*** SUPPLIED ENTRIES ***

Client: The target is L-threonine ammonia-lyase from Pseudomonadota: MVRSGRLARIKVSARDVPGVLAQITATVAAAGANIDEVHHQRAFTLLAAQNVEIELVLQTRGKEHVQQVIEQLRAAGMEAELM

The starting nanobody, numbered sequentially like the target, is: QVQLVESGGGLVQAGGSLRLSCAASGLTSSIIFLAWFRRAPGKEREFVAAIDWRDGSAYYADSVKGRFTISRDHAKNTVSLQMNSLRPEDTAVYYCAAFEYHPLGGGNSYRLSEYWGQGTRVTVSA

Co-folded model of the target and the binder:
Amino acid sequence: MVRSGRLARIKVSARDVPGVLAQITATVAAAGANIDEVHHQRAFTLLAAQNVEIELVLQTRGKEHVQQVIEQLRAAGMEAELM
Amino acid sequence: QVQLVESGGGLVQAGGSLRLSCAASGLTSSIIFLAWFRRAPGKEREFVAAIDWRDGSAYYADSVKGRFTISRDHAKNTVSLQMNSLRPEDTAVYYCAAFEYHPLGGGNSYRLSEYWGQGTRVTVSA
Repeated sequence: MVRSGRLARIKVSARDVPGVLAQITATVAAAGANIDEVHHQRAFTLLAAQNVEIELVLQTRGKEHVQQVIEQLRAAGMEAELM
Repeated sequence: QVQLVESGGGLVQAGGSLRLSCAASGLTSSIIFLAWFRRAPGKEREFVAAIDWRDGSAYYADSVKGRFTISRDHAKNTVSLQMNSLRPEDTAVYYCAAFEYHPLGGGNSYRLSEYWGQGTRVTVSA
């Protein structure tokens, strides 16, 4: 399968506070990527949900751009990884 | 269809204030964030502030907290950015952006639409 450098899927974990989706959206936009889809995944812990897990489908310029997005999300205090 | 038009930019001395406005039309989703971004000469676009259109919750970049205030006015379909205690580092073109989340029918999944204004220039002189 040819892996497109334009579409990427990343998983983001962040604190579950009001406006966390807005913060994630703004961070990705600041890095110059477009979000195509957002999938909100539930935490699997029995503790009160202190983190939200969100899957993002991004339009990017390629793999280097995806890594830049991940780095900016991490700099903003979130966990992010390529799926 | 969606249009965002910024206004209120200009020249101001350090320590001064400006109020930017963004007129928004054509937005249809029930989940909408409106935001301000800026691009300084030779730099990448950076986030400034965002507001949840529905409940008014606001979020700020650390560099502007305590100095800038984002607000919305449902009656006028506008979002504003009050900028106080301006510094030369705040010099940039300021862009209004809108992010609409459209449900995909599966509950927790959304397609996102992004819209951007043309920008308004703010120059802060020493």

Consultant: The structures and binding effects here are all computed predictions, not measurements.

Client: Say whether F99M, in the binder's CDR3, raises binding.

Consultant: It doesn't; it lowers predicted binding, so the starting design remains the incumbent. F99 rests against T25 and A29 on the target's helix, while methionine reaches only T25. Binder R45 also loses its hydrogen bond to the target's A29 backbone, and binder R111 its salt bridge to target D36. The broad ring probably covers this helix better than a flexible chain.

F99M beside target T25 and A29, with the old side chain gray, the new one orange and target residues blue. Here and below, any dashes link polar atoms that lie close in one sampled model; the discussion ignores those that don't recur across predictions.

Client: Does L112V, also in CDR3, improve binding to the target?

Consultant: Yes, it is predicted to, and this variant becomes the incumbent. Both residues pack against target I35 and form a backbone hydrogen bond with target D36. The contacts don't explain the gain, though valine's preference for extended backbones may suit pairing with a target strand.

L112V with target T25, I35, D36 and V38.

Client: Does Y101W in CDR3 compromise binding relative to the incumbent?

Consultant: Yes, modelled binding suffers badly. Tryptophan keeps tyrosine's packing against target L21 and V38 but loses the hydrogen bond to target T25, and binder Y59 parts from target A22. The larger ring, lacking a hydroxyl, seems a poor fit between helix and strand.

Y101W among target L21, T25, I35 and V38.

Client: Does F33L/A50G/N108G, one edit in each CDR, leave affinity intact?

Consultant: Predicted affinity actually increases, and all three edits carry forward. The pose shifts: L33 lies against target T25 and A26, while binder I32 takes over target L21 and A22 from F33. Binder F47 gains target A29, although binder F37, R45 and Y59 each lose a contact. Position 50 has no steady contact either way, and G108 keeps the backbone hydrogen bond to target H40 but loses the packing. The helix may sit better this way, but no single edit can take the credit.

*** End of SUPPLIED ENTRIES ***

WHAT THE TASK ASKS: Return each line of the material above that holds the string "also".

FINISHED EXERCISE:
Consultant: It doesn't; it lowers predicted binding, so the starting design remains the incumbent. F99 rests against T25 and A29 on the target's helix, while methionine reaches only T25. Binder R45 also loses its hydrogen bond to the target's A29 backbone, and binder R111 its salt bridge to target D36. The broad ring probably covers this helix better than a flexible chain.
Client: Does L112V, also in CDR3, improve binding to the target?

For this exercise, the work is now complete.